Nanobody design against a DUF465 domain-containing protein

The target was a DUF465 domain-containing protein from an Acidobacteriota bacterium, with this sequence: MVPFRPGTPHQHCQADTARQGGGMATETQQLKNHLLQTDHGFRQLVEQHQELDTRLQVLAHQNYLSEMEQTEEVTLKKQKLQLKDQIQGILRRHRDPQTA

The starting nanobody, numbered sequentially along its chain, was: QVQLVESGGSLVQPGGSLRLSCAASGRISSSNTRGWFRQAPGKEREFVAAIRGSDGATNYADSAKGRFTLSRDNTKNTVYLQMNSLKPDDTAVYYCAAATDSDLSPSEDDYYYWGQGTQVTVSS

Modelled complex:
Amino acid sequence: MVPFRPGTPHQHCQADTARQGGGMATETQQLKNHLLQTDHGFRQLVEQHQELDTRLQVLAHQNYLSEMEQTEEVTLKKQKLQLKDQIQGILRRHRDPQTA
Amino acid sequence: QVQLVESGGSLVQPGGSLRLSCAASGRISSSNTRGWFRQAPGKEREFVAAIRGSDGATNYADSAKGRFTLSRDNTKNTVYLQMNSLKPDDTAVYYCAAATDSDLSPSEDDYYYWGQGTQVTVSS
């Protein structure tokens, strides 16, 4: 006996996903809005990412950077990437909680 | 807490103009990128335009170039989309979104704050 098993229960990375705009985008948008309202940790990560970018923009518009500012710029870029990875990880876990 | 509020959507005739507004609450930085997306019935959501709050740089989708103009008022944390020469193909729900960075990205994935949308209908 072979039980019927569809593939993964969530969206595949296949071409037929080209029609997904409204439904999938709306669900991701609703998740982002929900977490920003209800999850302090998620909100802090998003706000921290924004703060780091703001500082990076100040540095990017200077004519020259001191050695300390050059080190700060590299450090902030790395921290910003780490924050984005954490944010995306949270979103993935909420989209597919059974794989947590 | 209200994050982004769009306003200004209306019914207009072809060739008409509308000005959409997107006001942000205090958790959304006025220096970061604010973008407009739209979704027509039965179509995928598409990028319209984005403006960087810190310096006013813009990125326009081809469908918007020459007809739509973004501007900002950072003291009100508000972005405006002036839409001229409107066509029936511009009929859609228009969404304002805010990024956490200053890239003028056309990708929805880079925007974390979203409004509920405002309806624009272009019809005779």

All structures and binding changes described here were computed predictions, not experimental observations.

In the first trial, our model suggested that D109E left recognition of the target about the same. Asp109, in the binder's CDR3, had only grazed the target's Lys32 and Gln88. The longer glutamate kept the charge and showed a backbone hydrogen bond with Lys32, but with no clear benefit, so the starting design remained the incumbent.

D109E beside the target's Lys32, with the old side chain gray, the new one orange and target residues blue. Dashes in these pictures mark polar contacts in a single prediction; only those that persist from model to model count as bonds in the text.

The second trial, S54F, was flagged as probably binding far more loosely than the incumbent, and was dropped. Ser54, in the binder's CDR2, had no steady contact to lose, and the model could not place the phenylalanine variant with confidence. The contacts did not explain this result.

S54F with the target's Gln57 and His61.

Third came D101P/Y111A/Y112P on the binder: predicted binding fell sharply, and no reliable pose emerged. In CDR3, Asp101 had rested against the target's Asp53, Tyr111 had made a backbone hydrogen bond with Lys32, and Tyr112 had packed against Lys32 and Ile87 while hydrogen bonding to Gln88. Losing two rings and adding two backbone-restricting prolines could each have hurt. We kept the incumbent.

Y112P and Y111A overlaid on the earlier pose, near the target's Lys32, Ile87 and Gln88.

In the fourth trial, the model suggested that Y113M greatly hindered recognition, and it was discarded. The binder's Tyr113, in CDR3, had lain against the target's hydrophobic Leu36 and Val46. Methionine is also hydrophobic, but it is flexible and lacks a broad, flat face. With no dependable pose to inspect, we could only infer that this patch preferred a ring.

» TASK INSTRUCTIONS
The response has to give back every record verbatim.

» TASK ANSWER
Nanobody design against a DUF465 domain-containing protein

The target was a DUF465 domain-containing protein from an Acidobacteriota bacterium, with this sequence: MVPFRPGTPHQHCQADTARQGGGMATETQQLKNHLLQTDHGFRQLVEQHQELDTRLQVLAHQNYLSEMEQTEEVTLKKQKLQLKDQIQGILRRHRDPQTA

The starting nanobody, numbered sequentially along its chain, was: QVQLVESGGSLVQPGGSLRLSCAASGRISSSNTRGWFRQAPGKEREFVAAIRGSDGATNYADSAKGRFTLSRDNTKNTVYLQMNSLKPDDTAVYYCAAATDSDLSPSEDDYYYWGQGTQVTVSS

Modelled complex:
Amino acid sequence: MVPFRPGTPHQHCQADTARQGGGMATETQQLKNHLLQTDHGFRQLVEQHQELDTRLQVLAHQNYLSEMEQTEEVTLKKQKLQLKDQIQGILRRHRDPQTA
Amino acid sequence: QVQLVESGGSLVQPGGSLRLSCAASGRISSSNTRGWFRQAPGKEREFVAAIRGSDGATNYADSAKGRFTLSRDNTKNTVYLQMNSLKPDDTAVYYCAAATDSDLSPSEDDYYYWGQGTQVTVSS
């Protein structure tokens, strides 16, 4: 006996996903809005990412950077990437909680 | 807490103009990128335009170039989309979104704050 098993229960990375705009985008948008309202940790990560970018923009518009500012710029870029990875990880876990 | 509020959507005739507004609450930085997306019935959501709050740089989708103009008022944390020469193909729900960075990205994935949308209908 072979039980019927569809593939993964969530969206595949296949071409037929080209029609997904409204439904999938709306669900991701609703998740982002929900977490920003209800999850302090998620909100802090998003706000921290924004703060780091703001500082990076100040540095990017200077004519020259001191050695300390050059080190700060590299450090902030790395921290910003780490924050984005954490944010995306949270979103993935909420989209597919059974794989947590 | 209200994050982004769009306003200004209306019914207009072809060739008409509308000005959409997107006001942000205090958790959304006025220096970061604010973008407009739209979704027509039965179509995928598409990028319209984005403006960087810190310096006013813009990125326009081809469908918007020459007809739509973004501007900002950072003291009100508000972005405006002036839409001229409107066509029936511009009929859609228009969404304002805010990024956490200053890239003028056309990708929805880079925007974390979203409004509920405002309806624009272009019809005779």

All structures and binding changes described here were computed predictions, not experimental observations.

In the first trial, our model suggested that D109E left recognition of the target about the same. Asp109, in the binder's CDR3, had only grazed the target's Lys32 and Gln88. The longer glutamate kept the charge and showed a backbone hydrogen bond with Lys32, but with no clear benefit, so the starting design remained the incumbent.

D109E beside the target's Lys32, with the old side chain gray, the new one orange and target residues blue. Dashes in these pictures mark polar contacts in a single prediction; only those that persist from model to model count as bonds in the text.

The second trial, S54F, was flagged as probably binding far more loosely than the incumbent, and was dropped. Ser54, in the binder's CDR2, had no steady contact to lose, and the model could not place the phenylalanine variant with confidence. The contacts did not explain this result.

S54F with the target's Gln57 and His61.

Third came D101P/Y111A/Y112P on the binder: predicted binding fell sharply, and no reliable pose emerged. In CDR3, Asp101 had rested against the target's Asp53, Tyr111 had made a backbone hydrogen bond with Lys32, and Tyr112 had packed against Lys32 and Ile87 while hydrogen bonding to Gln88. Losing two rings and adding two backbone-restricting prolines could each have hurt. We kept the incumbent.

Y112P and Y111A overlaid on the earlier pose, near the target's Lys32, Ile87 and Gln88.

In the fourth trial, the model suggested that Y113M greatly hindered recognition, and it was discarded. The binder's Tyr113, in CDR3, had lain against the target's hydrophobic Leu36 and Val46. Methionine is also hydrophobic, but it is flexible and lacks a broad, flat face. With no dependable pose to inspect, we could only infer that this patch preferred a ring.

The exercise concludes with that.